Bill Gates has come to the debate as well because a missing element (although touched upon many times) was the need for a focus on innovation. It is Gates' belief that we will not be able to tackle the current crisis without getting transportation and electricity emissions down to zero --his thoughts on this are available on his new blog, The Gates Notes. The core of his argument is that the savings necessary will not be gained simply through insulating homes or reducing wasteful uses. Gates' states that "the world is distracted from what counts on this issue in a big way."

Gates' ideas make sense and need a place in the discussion--particularly in the area of how the necessary necessary R&D can be managed. Given the difficulty of passing a climate change treaty his voice on this issue will count for more. But if we wait around for the kind of silve bullet solution that Gates is calling for it can also be too late. We must do both right now and following this conference, a lot more aggresively than in the past.

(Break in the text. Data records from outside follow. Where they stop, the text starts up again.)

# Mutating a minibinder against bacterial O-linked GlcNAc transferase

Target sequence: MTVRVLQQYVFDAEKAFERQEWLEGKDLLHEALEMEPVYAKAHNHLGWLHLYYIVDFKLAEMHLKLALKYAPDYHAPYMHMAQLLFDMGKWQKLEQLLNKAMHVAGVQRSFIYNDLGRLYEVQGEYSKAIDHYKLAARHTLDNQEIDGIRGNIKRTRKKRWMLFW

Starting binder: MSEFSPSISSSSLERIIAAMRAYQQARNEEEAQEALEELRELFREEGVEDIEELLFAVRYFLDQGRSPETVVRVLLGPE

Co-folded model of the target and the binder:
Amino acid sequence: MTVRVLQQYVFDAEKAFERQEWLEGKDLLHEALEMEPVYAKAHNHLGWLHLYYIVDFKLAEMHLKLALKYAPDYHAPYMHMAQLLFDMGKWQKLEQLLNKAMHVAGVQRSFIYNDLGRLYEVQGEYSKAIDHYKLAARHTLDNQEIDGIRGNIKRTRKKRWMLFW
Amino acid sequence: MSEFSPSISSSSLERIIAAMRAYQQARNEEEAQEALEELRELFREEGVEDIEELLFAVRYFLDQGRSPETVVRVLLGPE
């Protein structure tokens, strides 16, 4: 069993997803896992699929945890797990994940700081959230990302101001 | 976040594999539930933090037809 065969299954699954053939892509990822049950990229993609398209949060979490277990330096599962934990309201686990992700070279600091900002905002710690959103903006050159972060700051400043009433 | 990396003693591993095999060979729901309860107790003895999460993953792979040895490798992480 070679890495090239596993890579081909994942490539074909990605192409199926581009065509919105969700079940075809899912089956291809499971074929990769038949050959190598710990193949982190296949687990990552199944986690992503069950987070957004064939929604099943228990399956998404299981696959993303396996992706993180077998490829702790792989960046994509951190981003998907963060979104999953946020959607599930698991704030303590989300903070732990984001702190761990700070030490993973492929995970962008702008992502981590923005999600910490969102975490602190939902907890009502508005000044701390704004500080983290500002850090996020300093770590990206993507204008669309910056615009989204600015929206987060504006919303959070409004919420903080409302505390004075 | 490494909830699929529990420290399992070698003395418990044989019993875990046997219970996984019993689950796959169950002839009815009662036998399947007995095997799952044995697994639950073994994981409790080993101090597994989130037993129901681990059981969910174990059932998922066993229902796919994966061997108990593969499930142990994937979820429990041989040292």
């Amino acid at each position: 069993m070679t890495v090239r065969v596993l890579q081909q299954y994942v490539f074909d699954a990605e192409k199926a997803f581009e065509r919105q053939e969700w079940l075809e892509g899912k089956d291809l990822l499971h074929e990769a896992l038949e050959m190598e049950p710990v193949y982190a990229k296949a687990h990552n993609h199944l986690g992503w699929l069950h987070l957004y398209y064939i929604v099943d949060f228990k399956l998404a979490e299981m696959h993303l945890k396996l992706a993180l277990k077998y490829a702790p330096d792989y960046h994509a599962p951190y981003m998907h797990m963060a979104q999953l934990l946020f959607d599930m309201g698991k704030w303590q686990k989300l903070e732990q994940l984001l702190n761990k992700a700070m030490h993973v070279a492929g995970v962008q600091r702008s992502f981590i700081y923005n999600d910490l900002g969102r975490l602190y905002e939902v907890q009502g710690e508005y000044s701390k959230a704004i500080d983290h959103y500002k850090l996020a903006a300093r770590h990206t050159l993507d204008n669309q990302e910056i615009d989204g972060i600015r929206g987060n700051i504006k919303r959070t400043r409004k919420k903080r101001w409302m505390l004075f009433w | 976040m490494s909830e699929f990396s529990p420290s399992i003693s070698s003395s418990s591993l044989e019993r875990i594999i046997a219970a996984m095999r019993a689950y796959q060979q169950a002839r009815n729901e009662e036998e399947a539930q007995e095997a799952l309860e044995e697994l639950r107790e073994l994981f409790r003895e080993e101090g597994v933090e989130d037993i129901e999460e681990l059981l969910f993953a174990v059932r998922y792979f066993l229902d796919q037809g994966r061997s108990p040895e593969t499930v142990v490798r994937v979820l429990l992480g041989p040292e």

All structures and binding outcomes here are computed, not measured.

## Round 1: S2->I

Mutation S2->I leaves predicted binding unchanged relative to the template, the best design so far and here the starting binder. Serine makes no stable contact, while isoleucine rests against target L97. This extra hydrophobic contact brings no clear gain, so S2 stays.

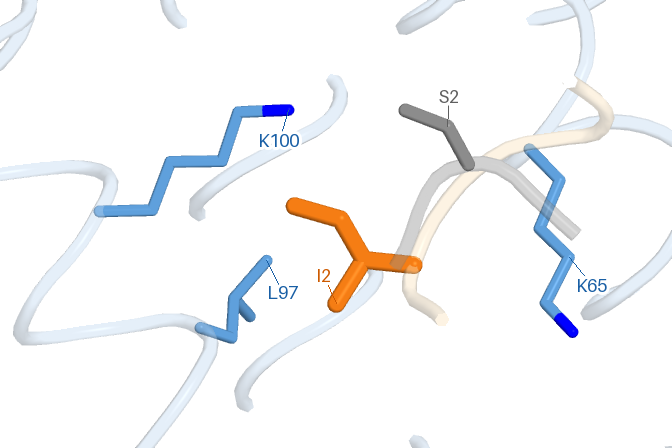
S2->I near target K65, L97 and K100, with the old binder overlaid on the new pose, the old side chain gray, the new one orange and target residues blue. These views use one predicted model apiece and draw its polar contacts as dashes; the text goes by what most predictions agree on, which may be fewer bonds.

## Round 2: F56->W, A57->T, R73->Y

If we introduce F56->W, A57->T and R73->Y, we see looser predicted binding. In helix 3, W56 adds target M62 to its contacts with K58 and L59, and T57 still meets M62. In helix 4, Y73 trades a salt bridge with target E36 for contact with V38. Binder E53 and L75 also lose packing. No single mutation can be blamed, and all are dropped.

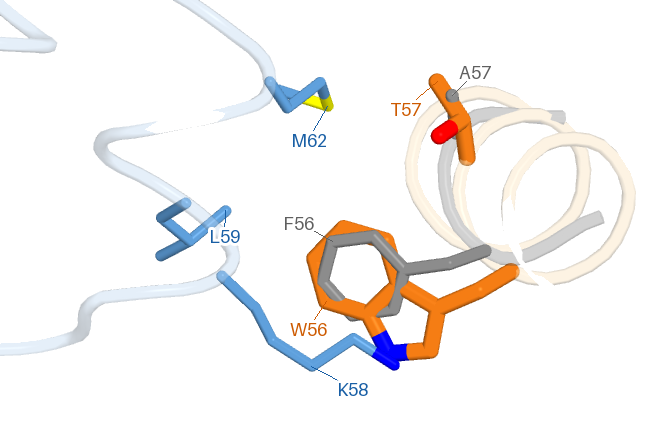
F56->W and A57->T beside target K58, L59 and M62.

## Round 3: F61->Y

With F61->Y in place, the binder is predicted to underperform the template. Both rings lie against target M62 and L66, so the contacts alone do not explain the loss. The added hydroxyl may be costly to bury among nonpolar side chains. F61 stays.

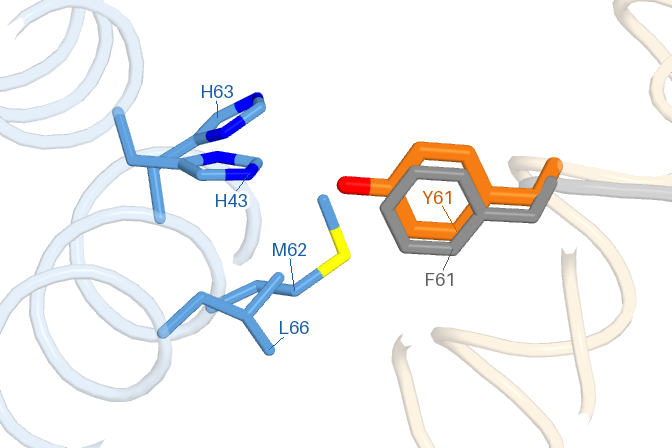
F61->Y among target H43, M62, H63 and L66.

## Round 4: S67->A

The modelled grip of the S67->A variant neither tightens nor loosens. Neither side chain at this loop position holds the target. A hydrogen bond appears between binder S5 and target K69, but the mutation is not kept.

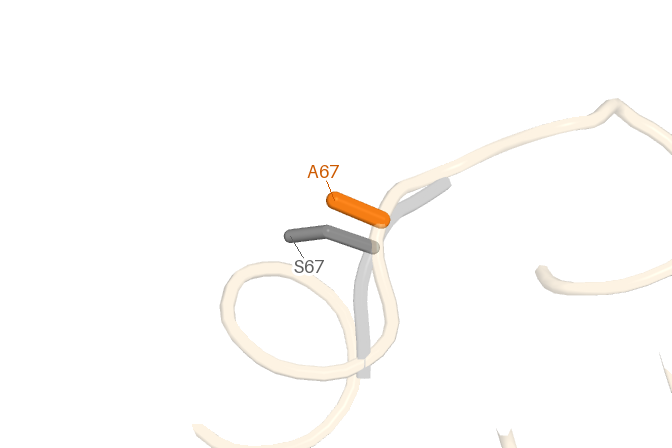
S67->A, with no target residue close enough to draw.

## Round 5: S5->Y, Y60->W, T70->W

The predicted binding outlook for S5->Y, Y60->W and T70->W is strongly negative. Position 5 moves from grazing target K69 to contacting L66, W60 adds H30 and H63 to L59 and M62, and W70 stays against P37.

The challenge to help the world understand the urgency and the complexities of the issues could not be greater. The elites as we have discussed in a previous blog are not capable of leading us in this area by themselves. A popular movement needs to develop to call for sustainable living policies that align the planet's needs with the kind of economic and sustainable growth that only green energy policies can give us. I am even more convinced following the statistical and other evidence offered at the conference that the other kind of growth--mindless capitalism with a production of more consumer items, more low wage jobs overseas, loss of community as well as the over production of chemicals toxic to people and planetary health is a route to disaster. A brighter future awaits us --but we will have to work for it. The first step is education and awareness--and everyone has to do their bit to get that started.